Data excerpts:
----------------------------------------

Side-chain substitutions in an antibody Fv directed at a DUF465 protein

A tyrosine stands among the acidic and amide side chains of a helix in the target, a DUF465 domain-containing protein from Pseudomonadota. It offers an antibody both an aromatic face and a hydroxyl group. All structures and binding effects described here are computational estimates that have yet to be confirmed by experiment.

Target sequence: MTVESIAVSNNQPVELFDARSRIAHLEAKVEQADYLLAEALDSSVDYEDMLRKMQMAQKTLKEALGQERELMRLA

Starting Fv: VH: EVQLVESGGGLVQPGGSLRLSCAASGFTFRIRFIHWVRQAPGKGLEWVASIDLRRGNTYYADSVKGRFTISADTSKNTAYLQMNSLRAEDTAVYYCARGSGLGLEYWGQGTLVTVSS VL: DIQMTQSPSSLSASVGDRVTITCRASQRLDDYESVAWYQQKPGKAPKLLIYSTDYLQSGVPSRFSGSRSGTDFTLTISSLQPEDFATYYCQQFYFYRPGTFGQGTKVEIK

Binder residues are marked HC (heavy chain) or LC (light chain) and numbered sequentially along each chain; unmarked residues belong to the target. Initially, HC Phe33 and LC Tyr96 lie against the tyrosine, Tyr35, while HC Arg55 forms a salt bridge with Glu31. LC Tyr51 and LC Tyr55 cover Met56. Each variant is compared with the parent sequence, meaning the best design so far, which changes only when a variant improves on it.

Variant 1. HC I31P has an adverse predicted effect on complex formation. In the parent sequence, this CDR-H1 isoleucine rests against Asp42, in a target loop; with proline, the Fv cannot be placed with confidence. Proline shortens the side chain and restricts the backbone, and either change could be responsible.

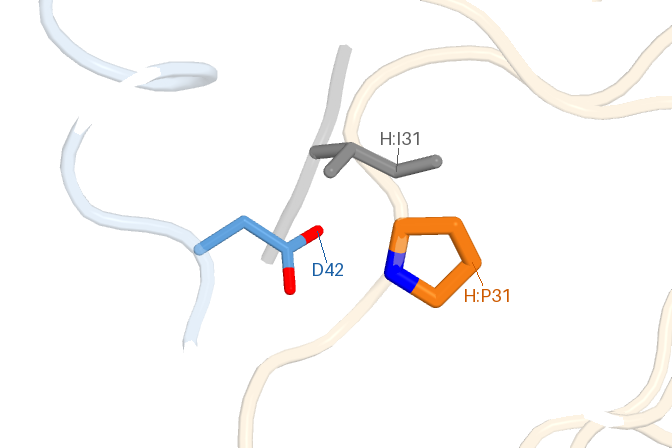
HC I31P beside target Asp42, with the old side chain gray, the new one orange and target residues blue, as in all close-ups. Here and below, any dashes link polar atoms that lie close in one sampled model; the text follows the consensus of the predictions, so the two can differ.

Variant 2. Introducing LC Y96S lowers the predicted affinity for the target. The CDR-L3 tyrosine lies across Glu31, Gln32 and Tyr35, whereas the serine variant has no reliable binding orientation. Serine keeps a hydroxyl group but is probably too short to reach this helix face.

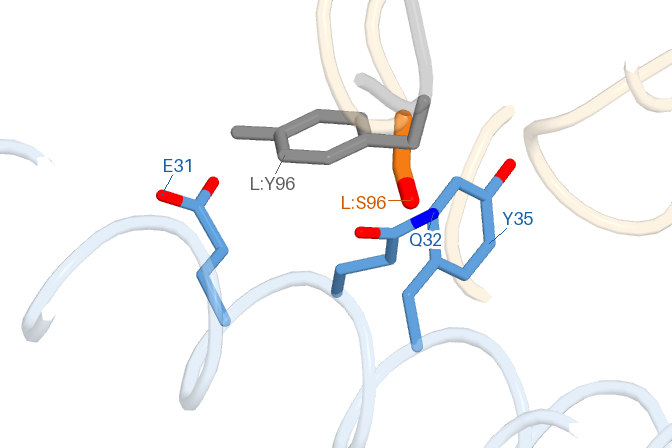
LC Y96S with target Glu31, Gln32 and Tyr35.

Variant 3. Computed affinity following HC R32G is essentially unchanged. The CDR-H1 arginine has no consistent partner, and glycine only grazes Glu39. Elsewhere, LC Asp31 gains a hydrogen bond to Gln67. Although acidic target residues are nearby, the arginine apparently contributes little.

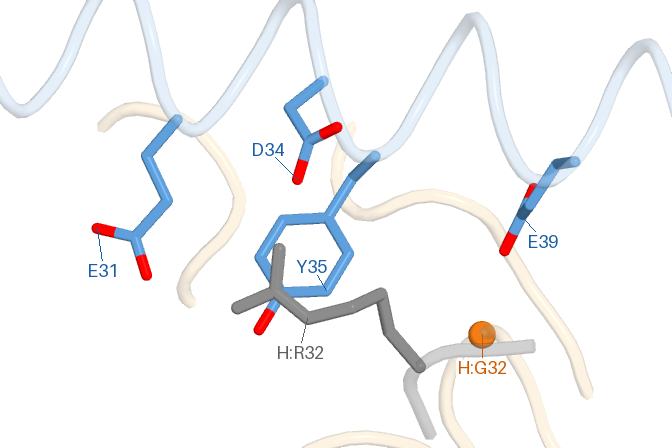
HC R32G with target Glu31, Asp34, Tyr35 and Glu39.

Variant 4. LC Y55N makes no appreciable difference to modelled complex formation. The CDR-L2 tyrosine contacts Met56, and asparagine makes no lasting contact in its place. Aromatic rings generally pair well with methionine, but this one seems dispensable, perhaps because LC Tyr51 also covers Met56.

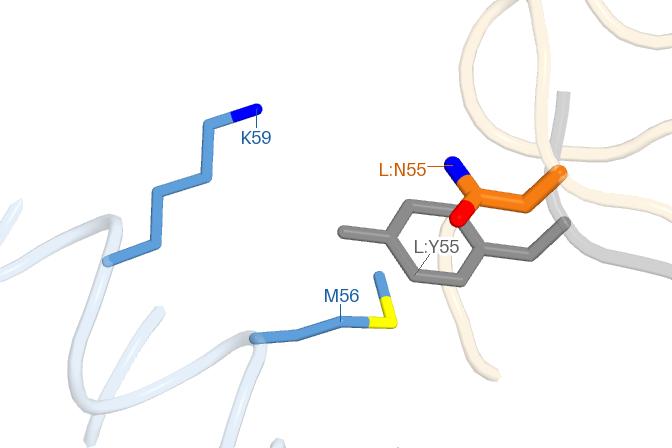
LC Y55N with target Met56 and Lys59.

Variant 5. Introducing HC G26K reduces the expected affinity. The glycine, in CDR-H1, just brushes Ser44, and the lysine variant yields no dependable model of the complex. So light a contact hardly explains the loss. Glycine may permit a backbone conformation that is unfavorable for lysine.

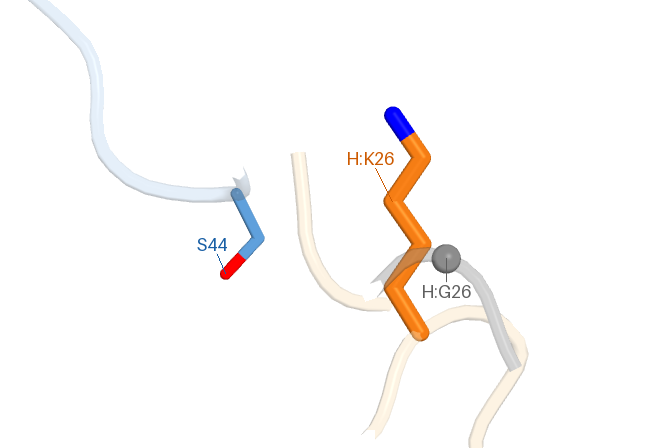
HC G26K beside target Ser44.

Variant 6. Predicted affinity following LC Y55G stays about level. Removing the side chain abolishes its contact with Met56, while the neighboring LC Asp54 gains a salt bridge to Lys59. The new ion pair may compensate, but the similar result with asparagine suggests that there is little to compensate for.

----------------------------------------

* **What is required**: What is needed is an exact copy of every record above, minus the images.

* **Answer box**:
Side-chain substitutions in an antibody Fv directed at a DUF465 protein

A tyrosine stands among the acidic and amide side chains of a helix in the target, a DUF465 domain-containing protein from Pseudomonadota. It offers an antibody both an aromatic face and a hydroxyl group. All structures and binding effects described here are computational estimates that have yet to be confirmed by experiment.

Target sequence: MTVESIAVSNNQPVELFDARSRIAHLEAKVEQADYLLAEALDSSVDYEDMLRKMQMAQKTLKEALGQERELMRLA

Starting Fv: VH: EVQLVESGGGLVQPGGSLRLSCAASGFTFRIRFIHWVRQAPGKGLEWVASIDLRRGNTYYADSVKGRFTISADTSKNTAYLQMNSLRAEDTAVYYCARGSGLGLEYWGQGTLVTVSS VL: DIQMTQSPSSLSASVGDRVTITCRASQRLDDYESVAWYQQKPGKAPKLLIYSTDYLQSGVPSRFSGSRSGTDFTLTISSLQPEDFATYYCQQFYFYRPGTFGQGTKVEIK

Binder residues are marked HC (heavy chain) or LC (light chain) and numbered sequentially along each chain; unmarked residues belong to the target. Initially, HC Phe33 and LC Tyr96 lie against the tyrosine, Tyr35, while HC Arg55 forms a salt bridge with Glu31. LC Tyr51 and LC Tyr55 cover Met56. Each variant is compared with the parent sequence, meaning the best design so far, which changes only when a variant improves on it.

Variant 1. HC I31P has an adverse predicted effect on complex formation. In the parent sequence, this CDR-H1 isoleucine rests against Asp42, in a target loop; with proline, the Fv cannot be placed with confidence. Proline shortens the side chain and restricts the backbone, and either change could be responsible.

HC I31P beside target Asp42, with the old side chain gray, the new one orange and target residues blue, as in all close-ups. Here and below, any dashes link polar atoms that lie close in one sampled model; the text follows the consensus of the predictions, so the two can differ.

Variant 2. Introducing LC Y96S lowers the predicted affinity for the target. The CDR-L3 tyrosine lies across Glu31, Gln32 and Tyr35, whereas the serine variant has no reliable binding orientation. Serine keeps a hydroxyl group but is probably too short to reach this helix face.

LC Y96S with target Glu31, Gln32 and Tyr35.

Variant 3. Computed affinity following HC R32G is essentially unchanged. The CDR-H1 arginine has no consistent partner, and glycine only grazes Glu39. Elsewhere, LC Asp31 gains a hydrogen bond to Gln67. Although acidic target residues are nearby, the arginine apparently contributes little.

HC R32G with target Glu31, Asp34, Tyr35 and Glu39.

Variant 4. LC Y55N makes no appreciable difference to modelled complex formation. The CDR-L2 tyrosine contacts Met56, and asparagine makes no lasting contact in its place. Aromatic rings generally pair well with methionine, but this one seems dispensable, perhaps because LC Tyr51 also covers Met56.

LC Y55N with target Met56 and Lys59.

Variant 5. Introducing HC G26K reduces the expected affinity. The glycine, in CDR-H1, just brushes Ser44, and the lysine variant yields no dependable model of the complex. So light a contact hardly explains the loss. Glycine may permit a backbone conformation that is unfavorable for lysine.

HC G26K beside target Ser44.

Variant 6. Predicted affinity following LC Y55G stays about level. Removing the side chain abolishes its contact with Met56, while the neighboring LC Asp54 gains a salt bridge to Lys59. The new ion pair may compensate, but the similar result with asparagine suggests that there is little to compensate for.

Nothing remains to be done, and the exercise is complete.